Married Filing Separately

This filing status is not always the most advan­ta­geous. However, when a spouse owes certain debts (including defaulted student loans and unpaid child support), the IRS may divert any refund from a joint tax return to the appro­priate agency. To get a share of the refund, the taxpayer would have to file an injured spouse claim. This hassle can be avoided by filing a separate return.

The taxpayer does not have to be separated to choose married filing separately. Both spouses report only their income and claim their deduc­tions and credits. Filing separately may be wise if each taxpayer wants only to be respon­sible for their own tax. With a joint return, by comparison, each spouse is jointly and individ­ually liable for the full amount of the tax due.

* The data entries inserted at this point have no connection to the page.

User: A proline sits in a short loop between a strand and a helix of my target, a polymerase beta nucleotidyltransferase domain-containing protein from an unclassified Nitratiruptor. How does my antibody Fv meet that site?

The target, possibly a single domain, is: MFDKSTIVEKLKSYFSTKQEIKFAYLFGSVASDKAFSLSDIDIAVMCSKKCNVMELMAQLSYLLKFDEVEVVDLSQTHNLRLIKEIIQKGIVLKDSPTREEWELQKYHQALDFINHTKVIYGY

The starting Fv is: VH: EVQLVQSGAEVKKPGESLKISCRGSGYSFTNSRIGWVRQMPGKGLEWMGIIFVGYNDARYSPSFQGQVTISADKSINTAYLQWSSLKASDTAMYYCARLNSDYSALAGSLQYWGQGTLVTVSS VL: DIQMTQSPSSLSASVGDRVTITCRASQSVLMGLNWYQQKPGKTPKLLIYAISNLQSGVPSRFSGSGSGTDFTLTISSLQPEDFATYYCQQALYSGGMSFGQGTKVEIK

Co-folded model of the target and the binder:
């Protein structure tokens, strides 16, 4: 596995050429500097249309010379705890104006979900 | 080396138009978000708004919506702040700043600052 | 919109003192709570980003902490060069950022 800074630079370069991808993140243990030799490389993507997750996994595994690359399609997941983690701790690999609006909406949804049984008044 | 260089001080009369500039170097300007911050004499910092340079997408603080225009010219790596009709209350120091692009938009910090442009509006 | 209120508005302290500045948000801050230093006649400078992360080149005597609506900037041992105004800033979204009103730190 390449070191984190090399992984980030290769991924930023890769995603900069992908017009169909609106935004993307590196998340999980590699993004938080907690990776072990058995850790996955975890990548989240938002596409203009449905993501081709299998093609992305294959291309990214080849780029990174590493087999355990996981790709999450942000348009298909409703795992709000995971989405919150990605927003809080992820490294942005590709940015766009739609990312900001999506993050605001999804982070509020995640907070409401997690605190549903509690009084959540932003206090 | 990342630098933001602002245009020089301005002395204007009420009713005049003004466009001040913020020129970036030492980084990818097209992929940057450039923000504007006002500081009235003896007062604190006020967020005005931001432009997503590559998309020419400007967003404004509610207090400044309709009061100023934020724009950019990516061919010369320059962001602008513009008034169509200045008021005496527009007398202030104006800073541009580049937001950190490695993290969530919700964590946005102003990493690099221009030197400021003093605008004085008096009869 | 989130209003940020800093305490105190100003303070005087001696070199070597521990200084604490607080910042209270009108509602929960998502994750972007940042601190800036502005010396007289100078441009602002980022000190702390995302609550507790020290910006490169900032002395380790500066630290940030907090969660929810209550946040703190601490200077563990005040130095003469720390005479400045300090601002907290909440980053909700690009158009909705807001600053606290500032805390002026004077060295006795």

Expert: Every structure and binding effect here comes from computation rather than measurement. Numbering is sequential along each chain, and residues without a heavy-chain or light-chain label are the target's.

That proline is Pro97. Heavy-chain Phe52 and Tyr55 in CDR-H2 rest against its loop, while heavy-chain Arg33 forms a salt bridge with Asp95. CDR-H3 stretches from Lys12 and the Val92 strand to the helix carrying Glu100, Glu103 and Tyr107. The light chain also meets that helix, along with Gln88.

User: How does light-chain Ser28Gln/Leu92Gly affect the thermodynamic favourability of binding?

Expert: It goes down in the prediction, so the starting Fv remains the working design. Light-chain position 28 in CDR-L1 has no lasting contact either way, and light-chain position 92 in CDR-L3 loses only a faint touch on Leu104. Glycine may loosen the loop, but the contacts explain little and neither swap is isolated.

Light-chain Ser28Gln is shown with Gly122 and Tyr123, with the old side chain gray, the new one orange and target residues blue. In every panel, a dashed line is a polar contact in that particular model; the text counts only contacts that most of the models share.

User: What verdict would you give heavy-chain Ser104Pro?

Filing separately could be a good tax move if one spouse has signif­icant medical expenses. The ability to take a deduction for medical expenses is tied in to the level of adjusted gross income (AGI). Medical expenses are generally deductible only if they exceed 10 percent of AGI in 2019 (7.5% of AGI in 2018.) By filing separately, the AGI for each spouse is reduced.

Married taxpayers filing separately won’t qualify for certain credits (such as the child and dependent care tax credit) and can’t take certain deduc­tions (such as qualified education loan interest).

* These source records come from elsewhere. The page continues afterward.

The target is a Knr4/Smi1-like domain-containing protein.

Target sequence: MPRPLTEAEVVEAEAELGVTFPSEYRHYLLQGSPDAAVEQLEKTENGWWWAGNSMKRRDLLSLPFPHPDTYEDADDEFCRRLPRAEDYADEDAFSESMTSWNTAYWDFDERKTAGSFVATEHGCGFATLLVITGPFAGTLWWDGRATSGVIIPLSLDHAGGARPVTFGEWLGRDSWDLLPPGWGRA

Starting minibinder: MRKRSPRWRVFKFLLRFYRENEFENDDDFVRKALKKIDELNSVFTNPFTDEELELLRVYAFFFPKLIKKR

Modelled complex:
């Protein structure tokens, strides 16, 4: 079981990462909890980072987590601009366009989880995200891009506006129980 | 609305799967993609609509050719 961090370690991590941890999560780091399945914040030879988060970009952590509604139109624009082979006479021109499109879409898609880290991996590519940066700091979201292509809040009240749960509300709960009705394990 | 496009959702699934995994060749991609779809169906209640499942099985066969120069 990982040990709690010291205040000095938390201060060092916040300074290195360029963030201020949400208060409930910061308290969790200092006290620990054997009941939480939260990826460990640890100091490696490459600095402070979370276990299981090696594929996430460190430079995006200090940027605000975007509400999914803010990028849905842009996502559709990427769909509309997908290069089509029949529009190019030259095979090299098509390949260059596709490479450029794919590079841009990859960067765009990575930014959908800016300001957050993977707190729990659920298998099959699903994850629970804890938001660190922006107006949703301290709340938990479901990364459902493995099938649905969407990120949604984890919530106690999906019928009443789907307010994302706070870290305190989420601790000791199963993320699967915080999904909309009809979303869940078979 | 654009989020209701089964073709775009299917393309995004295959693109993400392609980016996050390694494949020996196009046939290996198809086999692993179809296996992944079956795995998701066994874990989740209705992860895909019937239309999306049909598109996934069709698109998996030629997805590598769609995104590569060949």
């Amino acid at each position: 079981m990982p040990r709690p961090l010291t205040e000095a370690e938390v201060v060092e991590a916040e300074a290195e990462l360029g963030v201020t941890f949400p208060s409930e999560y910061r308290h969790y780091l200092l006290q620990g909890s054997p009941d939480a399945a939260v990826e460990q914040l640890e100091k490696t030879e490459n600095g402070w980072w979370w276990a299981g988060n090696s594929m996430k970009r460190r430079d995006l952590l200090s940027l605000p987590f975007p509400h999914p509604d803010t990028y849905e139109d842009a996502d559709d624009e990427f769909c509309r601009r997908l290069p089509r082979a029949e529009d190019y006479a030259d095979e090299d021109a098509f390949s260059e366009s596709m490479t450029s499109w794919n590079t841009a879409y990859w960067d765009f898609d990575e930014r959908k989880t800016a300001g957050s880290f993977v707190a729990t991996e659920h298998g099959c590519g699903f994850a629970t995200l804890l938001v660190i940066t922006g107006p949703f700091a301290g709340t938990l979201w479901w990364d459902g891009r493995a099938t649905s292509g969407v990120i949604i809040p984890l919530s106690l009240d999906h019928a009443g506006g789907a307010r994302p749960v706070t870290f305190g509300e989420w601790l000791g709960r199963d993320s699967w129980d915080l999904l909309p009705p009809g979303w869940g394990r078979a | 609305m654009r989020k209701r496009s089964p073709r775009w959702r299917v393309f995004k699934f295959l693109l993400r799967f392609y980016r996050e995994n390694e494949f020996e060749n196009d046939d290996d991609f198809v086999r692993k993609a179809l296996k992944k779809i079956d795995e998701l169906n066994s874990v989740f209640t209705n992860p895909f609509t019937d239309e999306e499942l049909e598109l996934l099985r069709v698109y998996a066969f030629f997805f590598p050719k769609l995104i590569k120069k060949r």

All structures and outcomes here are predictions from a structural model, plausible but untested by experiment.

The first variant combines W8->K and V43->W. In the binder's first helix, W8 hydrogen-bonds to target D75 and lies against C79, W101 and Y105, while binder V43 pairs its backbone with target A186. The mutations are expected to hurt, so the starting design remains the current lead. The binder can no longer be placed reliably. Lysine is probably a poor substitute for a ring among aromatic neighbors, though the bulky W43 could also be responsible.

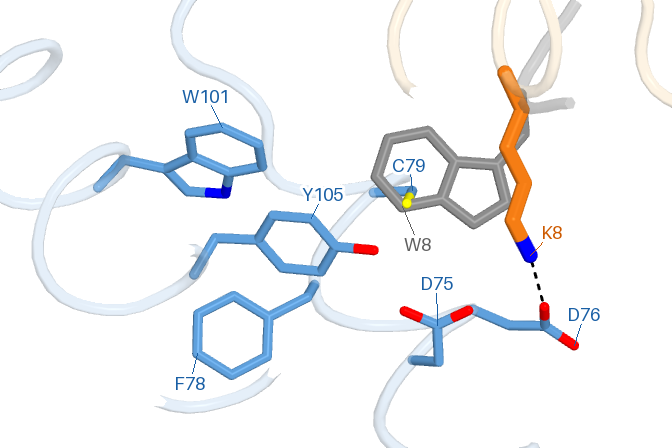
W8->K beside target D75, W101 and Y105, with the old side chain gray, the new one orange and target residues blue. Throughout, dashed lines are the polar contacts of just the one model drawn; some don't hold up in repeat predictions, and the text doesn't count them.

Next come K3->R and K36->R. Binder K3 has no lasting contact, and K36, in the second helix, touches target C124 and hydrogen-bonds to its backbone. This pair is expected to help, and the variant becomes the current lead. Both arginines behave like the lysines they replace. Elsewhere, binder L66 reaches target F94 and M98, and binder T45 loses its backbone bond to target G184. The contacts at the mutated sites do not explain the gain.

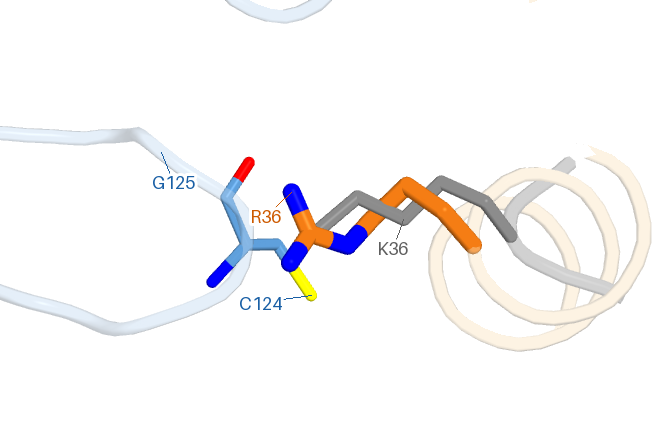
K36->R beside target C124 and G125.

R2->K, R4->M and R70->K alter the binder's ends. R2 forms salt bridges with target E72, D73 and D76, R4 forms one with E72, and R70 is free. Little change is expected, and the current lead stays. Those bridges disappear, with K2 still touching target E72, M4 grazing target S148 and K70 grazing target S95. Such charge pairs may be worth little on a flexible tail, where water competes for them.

Qualifying Widow(er) with Dependent Child

This filing status offers many of the advan­tages of a joint return. Taxpayers may select this status if their spouse died recently. The status allows joint tax rates and offers the highest possible standard deduction. To qualify, you must satisfy all of the following conditions:

  • Spouse died either last tax year or the tax year before that
  • Taxpayer qualified to file a joint return with their spouse for the year he or she died
  • Did not remarry before the end of the tax year
  • Taxpayer has a quali­fying dependent child 
    • Foster children are not included in the defin­ition, nor are any other types of dependents.
  • Taxpayer provided over half the cost of keeping up a home for the quali­fying child 
    • Child must reside in the same household with the taxpayer for the entire year except for “temporary absences”.

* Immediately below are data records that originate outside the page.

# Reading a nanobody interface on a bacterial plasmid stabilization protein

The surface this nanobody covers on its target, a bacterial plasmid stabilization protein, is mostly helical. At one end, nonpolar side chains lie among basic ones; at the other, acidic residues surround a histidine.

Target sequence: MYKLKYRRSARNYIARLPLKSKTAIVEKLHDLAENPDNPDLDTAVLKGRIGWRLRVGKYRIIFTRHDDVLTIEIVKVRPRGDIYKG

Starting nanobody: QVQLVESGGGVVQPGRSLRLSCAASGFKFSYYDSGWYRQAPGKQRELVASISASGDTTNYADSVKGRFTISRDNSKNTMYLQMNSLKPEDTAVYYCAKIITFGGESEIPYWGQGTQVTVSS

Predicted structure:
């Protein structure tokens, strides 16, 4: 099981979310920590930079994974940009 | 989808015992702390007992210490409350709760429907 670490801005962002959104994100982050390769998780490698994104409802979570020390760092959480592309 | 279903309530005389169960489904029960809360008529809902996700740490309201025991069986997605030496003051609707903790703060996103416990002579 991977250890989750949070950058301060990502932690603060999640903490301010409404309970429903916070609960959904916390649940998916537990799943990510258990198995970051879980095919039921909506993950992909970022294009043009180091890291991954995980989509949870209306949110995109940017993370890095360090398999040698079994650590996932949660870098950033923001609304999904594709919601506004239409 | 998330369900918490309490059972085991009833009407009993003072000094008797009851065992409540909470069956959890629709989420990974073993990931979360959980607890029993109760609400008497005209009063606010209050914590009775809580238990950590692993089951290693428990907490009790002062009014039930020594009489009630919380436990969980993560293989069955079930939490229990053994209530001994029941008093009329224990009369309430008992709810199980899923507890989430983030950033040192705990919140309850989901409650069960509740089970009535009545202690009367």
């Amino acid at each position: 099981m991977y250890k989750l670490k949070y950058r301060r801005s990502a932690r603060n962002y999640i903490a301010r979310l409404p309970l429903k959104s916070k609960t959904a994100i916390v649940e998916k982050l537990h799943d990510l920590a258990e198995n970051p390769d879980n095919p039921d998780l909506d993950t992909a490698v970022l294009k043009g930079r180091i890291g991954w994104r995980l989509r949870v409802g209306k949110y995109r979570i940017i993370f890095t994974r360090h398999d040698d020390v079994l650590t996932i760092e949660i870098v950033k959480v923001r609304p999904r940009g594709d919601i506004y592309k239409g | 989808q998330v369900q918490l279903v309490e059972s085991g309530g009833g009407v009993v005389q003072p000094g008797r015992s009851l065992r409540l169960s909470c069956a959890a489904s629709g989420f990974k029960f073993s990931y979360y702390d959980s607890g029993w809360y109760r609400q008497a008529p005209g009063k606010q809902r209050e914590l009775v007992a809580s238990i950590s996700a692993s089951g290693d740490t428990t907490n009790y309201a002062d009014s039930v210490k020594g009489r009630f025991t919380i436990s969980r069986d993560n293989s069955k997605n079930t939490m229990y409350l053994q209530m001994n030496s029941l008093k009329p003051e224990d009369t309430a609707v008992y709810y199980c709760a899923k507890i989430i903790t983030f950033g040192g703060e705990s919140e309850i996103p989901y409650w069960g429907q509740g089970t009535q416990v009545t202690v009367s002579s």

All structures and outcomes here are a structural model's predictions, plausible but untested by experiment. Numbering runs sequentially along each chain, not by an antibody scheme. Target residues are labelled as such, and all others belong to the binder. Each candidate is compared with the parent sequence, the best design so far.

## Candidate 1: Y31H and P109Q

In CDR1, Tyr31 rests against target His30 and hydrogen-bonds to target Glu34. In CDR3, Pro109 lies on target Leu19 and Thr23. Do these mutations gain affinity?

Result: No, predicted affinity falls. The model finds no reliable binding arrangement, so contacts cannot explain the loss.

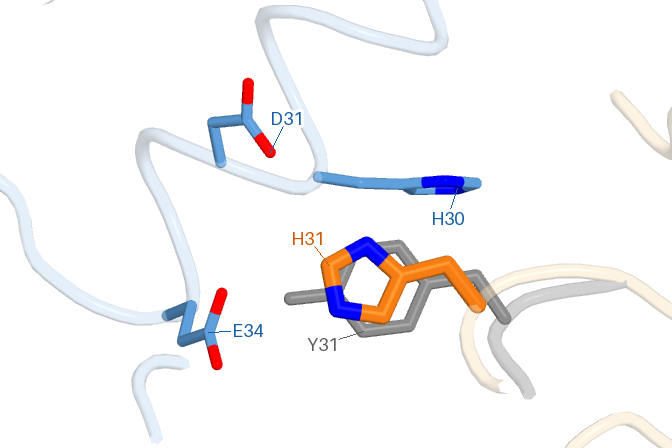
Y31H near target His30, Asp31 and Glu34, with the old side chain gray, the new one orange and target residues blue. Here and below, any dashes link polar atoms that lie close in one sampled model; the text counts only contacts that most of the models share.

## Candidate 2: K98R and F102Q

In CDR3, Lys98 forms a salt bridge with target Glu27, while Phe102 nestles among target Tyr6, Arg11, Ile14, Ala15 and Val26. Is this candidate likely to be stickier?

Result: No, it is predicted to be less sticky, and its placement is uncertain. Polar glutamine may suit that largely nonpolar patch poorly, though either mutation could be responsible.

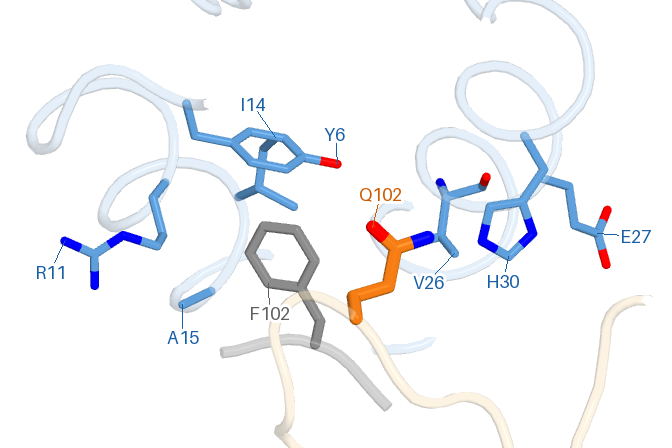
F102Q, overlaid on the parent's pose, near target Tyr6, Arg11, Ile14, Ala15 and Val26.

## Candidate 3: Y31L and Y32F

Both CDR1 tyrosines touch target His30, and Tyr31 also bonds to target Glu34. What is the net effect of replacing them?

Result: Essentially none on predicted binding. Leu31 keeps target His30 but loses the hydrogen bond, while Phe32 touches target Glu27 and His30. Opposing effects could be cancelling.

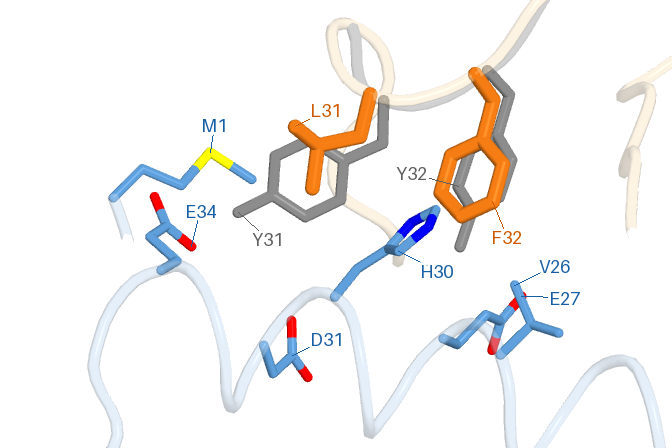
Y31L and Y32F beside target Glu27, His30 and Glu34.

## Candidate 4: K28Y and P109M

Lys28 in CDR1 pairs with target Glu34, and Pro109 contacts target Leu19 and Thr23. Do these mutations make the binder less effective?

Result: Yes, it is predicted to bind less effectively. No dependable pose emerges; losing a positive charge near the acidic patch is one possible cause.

The surviving spouse can file a joint return with the deceased spouse for 2019 if the spouse died in 2019. They can then file using the quali­fying widow/widower status for tax years 2020 and 2021 if the taxpayer qualifies. They would need to choose another filing status for tax year 2021 and going forward, such as single or head of household, depending on their circumstances.

Choosing the correct filing status is important and not always easy. You might want to speak with a tax profes­sional or financial adviser for guidance. You can also consult IRS Publi­cation 17 for more information.

Rick’s Tips:

  • A “marriage penalty” can occur when spouses both have high incomes and file jointly as a married couple.
  • Head of Household filing status could offer bigger deduc­tions and more exemp­tions to taxpayers who qualify.
  • The IRS offers a special filing status to ease some of the financial burden experi­enced by a quali­fying widow or widower.